Он положил диктофон на кровать. Нэнси и Мэрфи придвинулись поближе. Пэкстон нажал кнопку воспроизведения записи. Из небольшого динамика послышался приглушенный, но в то же время производящий сильное впечатление голос Капитана.
«Моя милая девочка! Дорогая Биби! Это мое извинение на случай, если так получится, что мне придется извиняться. У меня осталось всего несколько лет на то, чтобы поразмыслить над своим поступком. Теперь я в меньшей мере, чем прежде, уверен в том, что не совершил ошибки. Временами сожаления разъедают мою душу. Я говорю о страшном происшествии, которое помог тебе забыть. А еще ты вычеркнула из своей памяти сам трюк с забыванием, вычеркнула не потому, что тебя заставили забыть, а потому, что дети, вырастая, часто многое забывают из происходившего с ними в детстве…»
122. Биби на краюНесмотря на яркость освещения, стилизованный в духе фашизма, чем-то напоминающий огромную пещеру приемный зал производил на Биби гнетущее впечатление. Ей вспомнилась музыка Мусоргского «Ночь на Лысой горе» из диснеевской «Фантазии». Приходя в себя после четырех разрядов тазера, девушка сидела на полу, опершись спиной о черный гранит стойки. Наполовину серьезно Биби представляла, как освещение погаснет, а потом в наступившей темноте запрыгают по полу тролли, а великаны-людоеды будут карабкаться сквозь кварц, выползая из нижнего мира, жаждущие насладиться плотью ничего не подозревающих людей.
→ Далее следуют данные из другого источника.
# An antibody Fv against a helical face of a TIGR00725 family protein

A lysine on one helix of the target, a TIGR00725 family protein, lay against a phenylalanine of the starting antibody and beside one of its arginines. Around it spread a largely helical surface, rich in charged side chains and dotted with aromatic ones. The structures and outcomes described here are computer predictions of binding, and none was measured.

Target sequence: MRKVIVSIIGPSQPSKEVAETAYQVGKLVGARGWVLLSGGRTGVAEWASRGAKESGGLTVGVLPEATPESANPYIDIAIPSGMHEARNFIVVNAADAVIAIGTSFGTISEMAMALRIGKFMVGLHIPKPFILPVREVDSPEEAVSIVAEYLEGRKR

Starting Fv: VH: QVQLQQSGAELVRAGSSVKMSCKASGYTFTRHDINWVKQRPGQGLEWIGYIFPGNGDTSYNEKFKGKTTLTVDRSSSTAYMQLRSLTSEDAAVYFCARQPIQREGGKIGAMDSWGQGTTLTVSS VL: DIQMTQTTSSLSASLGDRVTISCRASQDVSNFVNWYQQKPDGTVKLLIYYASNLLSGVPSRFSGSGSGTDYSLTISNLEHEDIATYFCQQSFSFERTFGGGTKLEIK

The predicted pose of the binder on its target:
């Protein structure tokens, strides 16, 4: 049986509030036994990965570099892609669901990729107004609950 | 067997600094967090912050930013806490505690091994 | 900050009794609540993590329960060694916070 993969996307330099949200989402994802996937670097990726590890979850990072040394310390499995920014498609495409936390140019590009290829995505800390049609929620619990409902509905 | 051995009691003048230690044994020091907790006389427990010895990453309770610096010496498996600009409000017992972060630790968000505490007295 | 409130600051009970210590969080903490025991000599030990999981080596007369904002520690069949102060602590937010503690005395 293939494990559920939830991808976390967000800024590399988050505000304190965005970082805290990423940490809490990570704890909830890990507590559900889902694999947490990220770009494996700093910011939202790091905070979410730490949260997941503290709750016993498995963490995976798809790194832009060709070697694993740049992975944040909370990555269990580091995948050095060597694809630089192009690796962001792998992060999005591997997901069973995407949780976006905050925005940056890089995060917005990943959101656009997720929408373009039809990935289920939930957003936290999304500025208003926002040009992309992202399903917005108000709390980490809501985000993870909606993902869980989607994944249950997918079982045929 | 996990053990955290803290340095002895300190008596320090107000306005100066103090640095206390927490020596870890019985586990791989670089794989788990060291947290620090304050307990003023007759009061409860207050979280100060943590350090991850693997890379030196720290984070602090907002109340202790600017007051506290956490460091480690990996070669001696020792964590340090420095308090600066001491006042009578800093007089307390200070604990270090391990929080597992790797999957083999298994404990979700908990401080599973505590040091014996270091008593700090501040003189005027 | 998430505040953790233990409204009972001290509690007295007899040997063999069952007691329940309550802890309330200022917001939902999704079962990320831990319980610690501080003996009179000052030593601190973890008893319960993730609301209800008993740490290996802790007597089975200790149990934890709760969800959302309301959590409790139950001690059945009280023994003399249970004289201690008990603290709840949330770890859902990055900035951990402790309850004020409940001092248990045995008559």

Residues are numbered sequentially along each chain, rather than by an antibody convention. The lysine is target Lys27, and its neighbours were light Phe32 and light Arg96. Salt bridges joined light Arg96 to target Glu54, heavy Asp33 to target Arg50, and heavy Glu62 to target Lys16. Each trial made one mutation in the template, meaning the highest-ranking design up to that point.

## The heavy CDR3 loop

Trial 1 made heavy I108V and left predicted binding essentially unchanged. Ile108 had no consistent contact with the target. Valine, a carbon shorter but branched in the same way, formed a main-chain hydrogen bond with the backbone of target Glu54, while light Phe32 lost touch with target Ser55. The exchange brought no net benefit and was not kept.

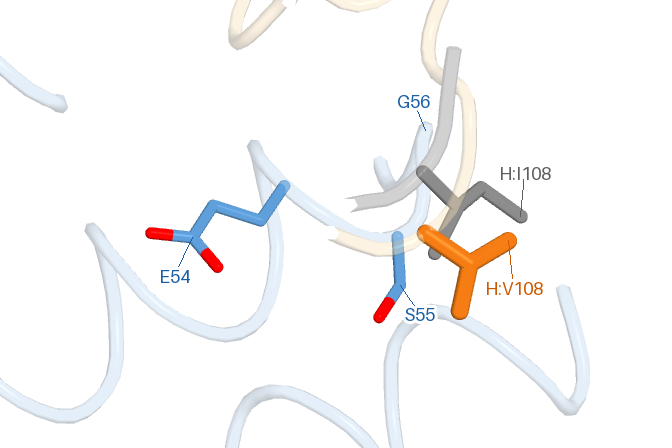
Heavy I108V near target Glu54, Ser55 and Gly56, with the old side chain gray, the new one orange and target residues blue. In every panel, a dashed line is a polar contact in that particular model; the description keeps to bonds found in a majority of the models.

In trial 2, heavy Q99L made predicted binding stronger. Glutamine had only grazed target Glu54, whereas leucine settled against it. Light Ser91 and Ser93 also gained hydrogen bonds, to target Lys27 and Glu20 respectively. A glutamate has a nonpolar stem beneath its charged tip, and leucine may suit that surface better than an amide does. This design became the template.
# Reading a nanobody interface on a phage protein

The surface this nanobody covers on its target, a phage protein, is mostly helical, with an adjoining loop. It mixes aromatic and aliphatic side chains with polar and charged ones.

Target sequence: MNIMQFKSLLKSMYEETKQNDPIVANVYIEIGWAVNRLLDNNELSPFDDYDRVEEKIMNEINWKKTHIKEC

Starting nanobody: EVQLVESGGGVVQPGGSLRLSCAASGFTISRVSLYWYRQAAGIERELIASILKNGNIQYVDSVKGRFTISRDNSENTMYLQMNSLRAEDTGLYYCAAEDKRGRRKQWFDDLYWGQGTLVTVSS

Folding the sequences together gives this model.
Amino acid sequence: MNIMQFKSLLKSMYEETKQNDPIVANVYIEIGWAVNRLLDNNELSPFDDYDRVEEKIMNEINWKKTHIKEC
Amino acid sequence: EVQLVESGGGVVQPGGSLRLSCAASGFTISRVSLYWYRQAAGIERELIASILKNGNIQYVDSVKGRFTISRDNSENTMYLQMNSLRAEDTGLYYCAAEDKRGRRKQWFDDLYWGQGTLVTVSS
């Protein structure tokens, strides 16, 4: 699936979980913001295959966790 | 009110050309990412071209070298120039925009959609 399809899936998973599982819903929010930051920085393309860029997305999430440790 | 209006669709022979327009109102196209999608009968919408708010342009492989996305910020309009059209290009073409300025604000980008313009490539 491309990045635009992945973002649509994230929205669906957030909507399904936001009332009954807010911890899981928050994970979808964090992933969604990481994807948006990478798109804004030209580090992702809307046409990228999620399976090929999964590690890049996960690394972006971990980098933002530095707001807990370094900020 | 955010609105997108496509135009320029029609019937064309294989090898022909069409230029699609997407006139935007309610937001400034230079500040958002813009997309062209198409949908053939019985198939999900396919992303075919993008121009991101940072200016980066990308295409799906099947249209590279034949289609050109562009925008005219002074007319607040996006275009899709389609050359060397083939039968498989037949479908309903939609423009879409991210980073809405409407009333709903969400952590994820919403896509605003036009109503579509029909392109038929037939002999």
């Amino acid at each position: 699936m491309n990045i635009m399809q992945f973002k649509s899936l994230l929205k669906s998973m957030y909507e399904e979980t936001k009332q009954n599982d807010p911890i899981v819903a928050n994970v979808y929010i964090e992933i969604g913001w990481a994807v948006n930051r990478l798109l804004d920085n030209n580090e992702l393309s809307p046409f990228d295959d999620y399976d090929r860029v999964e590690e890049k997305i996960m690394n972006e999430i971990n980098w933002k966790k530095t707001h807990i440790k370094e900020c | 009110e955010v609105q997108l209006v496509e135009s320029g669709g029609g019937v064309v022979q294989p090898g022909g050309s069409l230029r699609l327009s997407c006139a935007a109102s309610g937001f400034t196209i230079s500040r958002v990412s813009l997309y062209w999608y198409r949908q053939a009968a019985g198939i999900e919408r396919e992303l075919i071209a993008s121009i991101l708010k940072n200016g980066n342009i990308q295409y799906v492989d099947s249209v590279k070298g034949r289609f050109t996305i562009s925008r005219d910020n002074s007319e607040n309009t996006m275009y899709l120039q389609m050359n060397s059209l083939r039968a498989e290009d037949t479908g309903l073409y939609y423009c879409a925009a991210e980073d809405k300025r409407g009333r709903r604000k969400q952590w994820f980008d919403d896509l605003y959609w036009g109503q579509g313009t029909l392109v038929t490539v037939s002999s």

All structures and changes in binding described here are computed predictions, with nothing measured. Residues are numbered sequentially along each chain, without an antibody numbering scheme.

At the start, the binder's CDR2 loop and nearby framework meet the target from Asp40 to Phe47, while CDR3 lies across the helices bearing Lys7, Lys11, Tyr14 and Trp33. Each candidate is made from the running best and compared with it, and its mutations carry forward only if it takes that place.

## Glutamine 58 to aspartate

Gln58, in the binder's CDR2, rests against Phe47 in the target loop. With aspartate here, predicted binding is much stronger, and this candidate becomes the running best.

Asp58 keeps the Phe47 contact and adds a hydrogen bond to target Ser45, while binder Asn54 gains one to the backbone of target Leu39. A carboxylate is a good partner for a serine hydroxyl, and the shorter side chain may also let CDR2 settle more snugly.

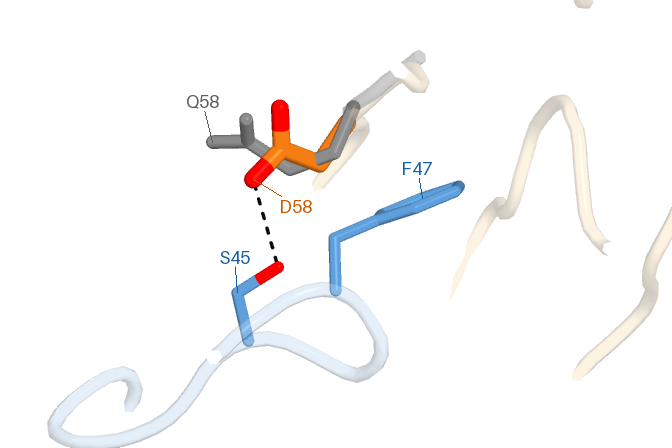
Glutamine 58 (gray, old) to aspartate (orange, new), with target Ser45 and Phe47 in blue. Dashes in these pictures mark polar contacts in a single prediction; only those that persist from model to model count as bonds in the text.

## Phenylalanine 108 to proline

Она очень-очень сильно боялась. Ей ужасно страшно было быть Биби Блэр. Она вычеркнула Чаба Коя из этого мира. Одежда и прочие вещи охранника некоторое время лежали, но, когда Биби задержала на них свой взгляд, они исчезли, словно девушка стерла их ластиком. Она подумала, что сходит с ума. То, что, как ей казалось, произошло, просто не могло случиться. Биби не могла вычеркнуть человека из бытия лишь силой своего желания. Прошло всего два дня с тех пор, как ее выписали из больницы, а Калида Баттерфляй задалась целью проникнуть в тайны скрытого знания от лица самой Биби, и теперь девушка уверовала в то, будто сверхъестественные силы правят миром. Или здесь вообще нет ничего сверхъестественного?